Rosie’s family held frequent feasts. The most elaborate were the barbacoas. Forget the passing resemblance to the English word barbecues. For barbacoas, one must think ahead. First, dig a three-foot square pit, two-foot deep, in your backyard. Fill it with wood and other flammables. Light the fire the afternoon before the event. After the fire expends itself and is reduced to a mass of burning embers, add an enormous metal pot filled with garbanzo beans and carrots. Top it off with a whole dressed goat or a cow’s head spiced with big gobs of oregano, thyme, and laurel. Cover the pit with a thick layer of avocado leaves. Fill with earth and wait until noon the next day to uncover the cooked meat. Eat the flesh with freshly cooked tortillas slathered with salsa macha, a sauce made from chiles and peanuts ground in a traditional stone molcajete. Accompany with copious quantities of beer and mezcal, and a good time is had by all

Cemita

It was a challenge to find food fit for [Sasha]. Street tacos were messy; mole was too spicy.
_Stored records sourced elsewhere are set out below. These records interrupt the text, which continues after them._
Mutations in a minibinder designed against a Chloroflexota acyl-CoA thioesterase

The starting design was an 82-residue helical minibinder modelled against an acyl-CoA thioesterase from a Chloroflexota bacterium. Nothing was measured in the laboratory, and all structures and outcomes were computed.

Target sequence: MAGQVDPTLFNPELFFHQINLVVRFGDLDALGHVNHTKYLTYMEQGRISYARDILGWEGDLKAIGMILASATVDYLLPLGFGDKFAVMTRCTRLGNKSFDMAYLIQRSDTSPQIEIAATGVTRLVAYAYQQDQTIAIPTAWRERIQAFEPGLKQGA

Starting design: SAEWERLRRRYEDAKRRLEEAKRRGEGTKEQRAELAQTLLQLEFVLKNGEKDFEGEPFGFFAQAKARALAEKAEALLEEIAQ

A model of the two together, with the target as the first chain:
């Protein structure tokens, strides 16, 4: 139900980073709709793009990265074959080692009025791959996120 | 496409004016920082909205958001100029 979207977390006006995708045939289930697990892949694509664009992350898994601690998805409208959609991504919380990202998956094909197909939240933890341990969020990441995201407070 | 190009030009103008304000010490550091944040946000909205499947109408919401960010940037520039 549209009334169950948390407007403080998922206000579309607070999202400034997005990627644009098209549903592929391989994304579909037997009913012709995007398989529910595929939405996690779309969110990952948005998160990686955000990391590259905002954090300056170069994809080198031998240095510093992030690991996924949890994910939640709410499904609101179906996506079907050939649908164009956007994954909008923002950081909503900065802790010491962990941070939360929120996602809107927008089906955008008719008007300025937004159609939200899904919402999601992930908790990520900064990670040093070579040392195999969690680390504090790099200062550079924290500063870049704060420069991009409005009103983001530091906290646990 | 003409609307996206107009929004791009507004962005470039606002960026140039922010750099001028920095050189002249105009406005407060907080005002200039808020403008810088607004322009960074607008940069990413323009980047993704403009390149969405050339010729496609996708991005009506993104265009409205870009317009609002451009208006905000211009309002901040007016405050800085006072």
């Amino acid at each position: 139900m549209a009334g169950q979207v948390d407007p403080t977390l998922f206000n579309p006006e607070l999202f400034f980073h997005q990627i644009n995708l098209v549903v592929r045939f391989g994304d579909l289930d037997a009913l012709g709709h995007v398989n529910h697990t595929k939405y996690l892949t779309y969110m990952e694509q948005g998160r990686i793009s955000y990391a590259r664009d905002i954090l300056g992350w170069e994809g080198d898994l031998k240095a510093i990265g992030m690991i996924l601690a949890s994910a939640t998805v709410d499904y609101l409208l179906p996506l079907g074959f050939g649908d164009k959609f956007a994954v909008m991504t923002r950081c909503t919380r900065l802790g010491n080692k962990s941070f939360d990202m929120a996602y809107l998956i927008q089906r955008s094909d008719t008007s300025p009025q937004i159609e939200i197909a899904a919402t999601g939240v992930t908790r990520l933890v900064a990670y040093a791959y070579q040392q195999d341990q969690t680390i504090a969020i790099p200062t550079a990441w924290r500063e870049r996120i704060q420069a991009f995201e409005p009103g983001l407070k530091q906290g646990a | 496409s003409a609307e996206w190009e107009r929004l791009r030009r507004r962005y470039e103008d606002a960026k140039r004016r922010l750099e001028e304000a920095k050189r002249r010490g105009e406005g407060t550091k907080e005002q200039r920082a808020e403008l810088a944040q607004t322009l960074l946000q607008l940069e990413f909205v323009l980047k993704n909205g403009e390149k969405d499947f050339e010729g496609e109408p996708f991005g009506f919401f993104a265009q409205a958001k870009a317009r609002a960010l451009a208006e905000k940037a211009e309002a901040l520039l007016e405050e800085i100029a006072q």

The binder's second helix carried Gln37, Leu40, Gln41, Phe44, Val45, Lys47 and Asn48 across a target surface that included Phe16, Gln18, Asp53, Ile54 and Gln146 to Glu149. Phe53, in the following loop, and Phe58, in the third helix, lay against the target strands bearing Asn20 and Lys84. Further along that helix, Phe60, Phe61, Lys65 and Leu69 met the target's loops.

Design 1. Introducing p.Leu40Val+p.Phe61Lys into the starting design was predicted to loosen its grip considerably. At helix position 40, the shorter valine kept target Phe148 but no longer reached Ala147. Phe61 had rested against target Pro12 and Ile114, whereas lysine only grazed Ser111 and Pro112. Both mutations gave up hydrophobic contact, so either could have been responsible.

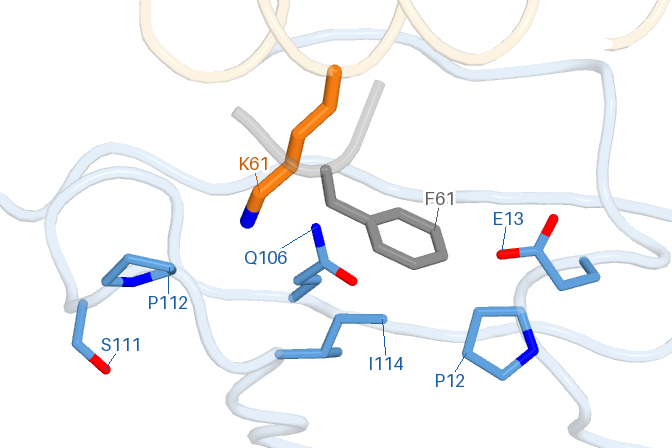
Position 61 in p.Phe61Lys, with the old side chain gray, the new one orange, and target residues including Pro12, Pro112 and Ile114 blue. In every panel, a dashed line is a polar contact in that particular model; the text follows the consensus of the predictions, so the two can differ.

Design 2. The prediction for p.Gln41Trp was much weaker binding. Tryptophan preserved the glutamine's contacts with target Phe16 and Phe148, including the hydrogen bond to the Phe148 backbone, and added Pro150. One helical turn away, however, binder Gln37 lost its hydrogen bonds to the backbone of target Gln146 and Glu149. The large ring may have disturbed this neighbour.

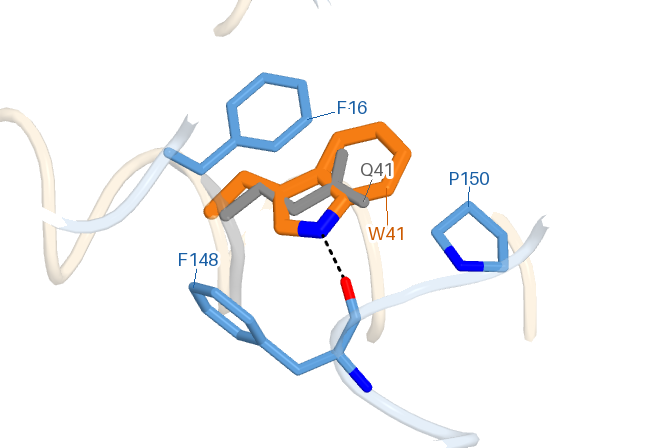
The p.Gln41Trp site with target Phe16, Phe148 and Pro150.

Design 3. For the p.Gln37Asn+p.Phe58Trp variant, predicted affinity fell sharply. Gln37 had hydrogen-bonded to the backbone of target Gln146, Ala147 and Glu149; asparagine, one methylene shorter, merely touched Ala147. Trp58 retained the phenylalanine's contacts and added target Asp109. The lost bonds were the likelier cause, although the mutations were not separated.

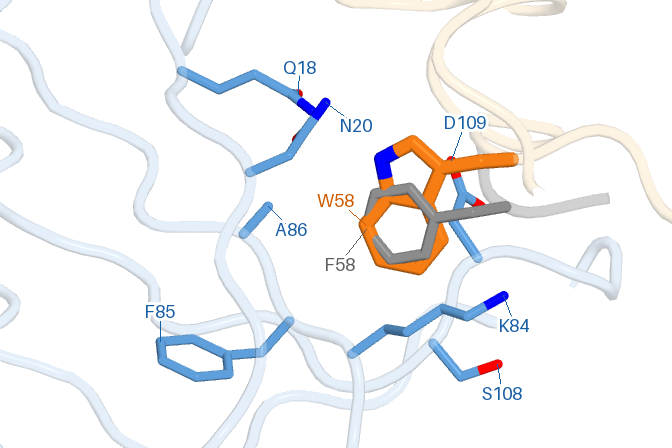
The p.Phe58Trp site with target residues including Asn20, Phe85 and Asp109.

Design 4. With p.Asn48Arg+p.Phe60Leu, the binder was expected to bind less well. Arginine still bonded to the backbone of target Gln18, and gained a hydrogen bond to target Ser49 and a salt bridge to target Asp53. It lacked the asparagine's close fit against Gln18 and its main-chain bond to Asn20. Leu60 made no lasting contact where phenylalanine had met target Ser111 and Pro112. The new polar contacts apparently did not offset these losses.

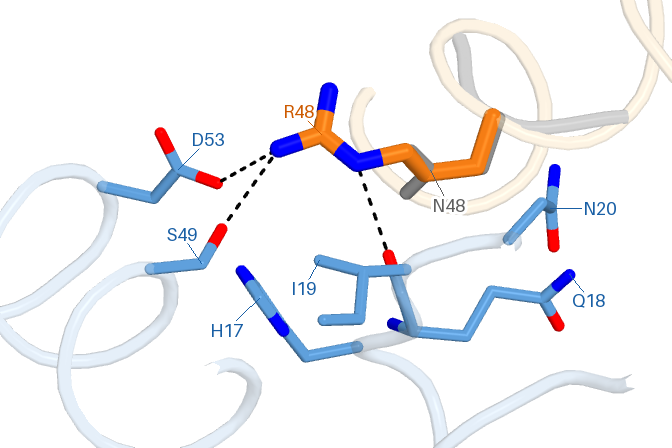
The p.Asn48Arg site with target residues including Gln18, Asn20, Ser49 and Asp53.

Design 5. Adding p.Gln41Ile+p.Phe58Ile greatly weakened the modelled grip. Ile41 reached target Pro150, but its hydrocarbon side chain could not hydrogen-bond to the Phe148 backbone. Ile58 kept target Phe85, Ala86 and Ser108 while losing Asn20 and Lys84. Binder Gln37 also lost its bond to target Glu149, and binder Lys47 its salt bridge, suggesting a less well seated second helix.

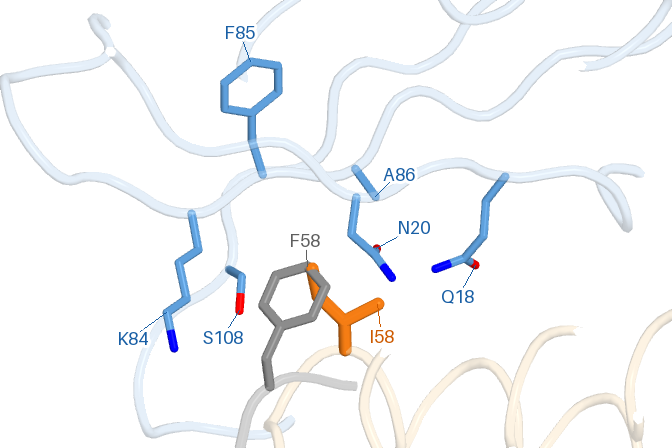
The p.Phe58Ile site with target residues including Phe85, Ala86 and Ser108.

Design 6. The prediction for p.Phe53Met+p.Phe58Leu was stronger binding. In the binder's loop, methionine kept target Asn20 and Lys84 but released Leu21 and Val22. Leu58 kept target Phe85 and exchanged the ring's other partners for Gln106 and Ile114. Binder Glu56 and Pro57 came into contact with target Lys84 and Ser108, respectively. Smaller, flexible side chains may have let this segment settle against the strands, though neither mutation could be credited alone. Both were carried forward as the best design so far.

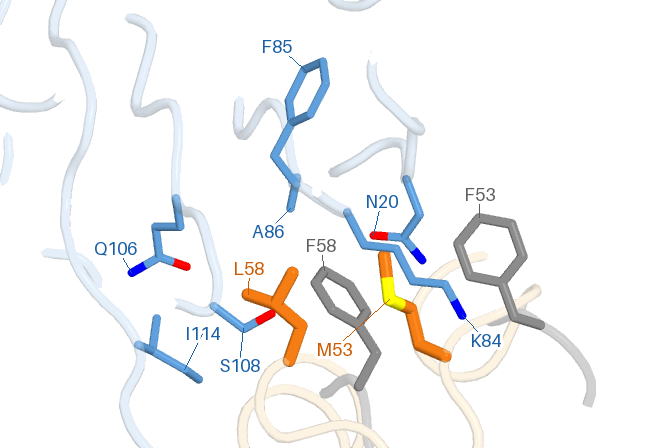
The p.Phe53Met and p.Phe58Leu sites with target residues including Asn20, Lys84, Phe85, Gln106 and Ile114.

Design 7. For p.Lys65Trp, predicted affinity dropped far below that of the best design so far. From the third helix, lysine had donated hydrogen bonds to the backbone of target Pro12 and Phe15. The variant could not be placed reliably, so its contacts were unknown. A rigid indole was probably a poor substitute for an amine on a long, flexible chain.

When Eric ordered a cemita, a Mexican sandwich famous for its toppings, she stripped it down to the bones before eating it, leaving a waste pile of avocado slices, pickled jalapeños, sliced onions, fresh cheese, and shredded lettuce carefully scraped from the sandwich. She had converted a favorite taste treat into a bland ham sandwich. She ate a few bites before leaving the rest on the plate.

Chiles en Nogada

Karla had invested the entire day preparing Puebla’s culinary specialty, chiles en nogada, an exotically complex traditional dish of Puebla that consisted of poblano chiles stuffed with shredded beef cooked with fruits and covered with a walnut cream sauce sprinkled with pomegranates.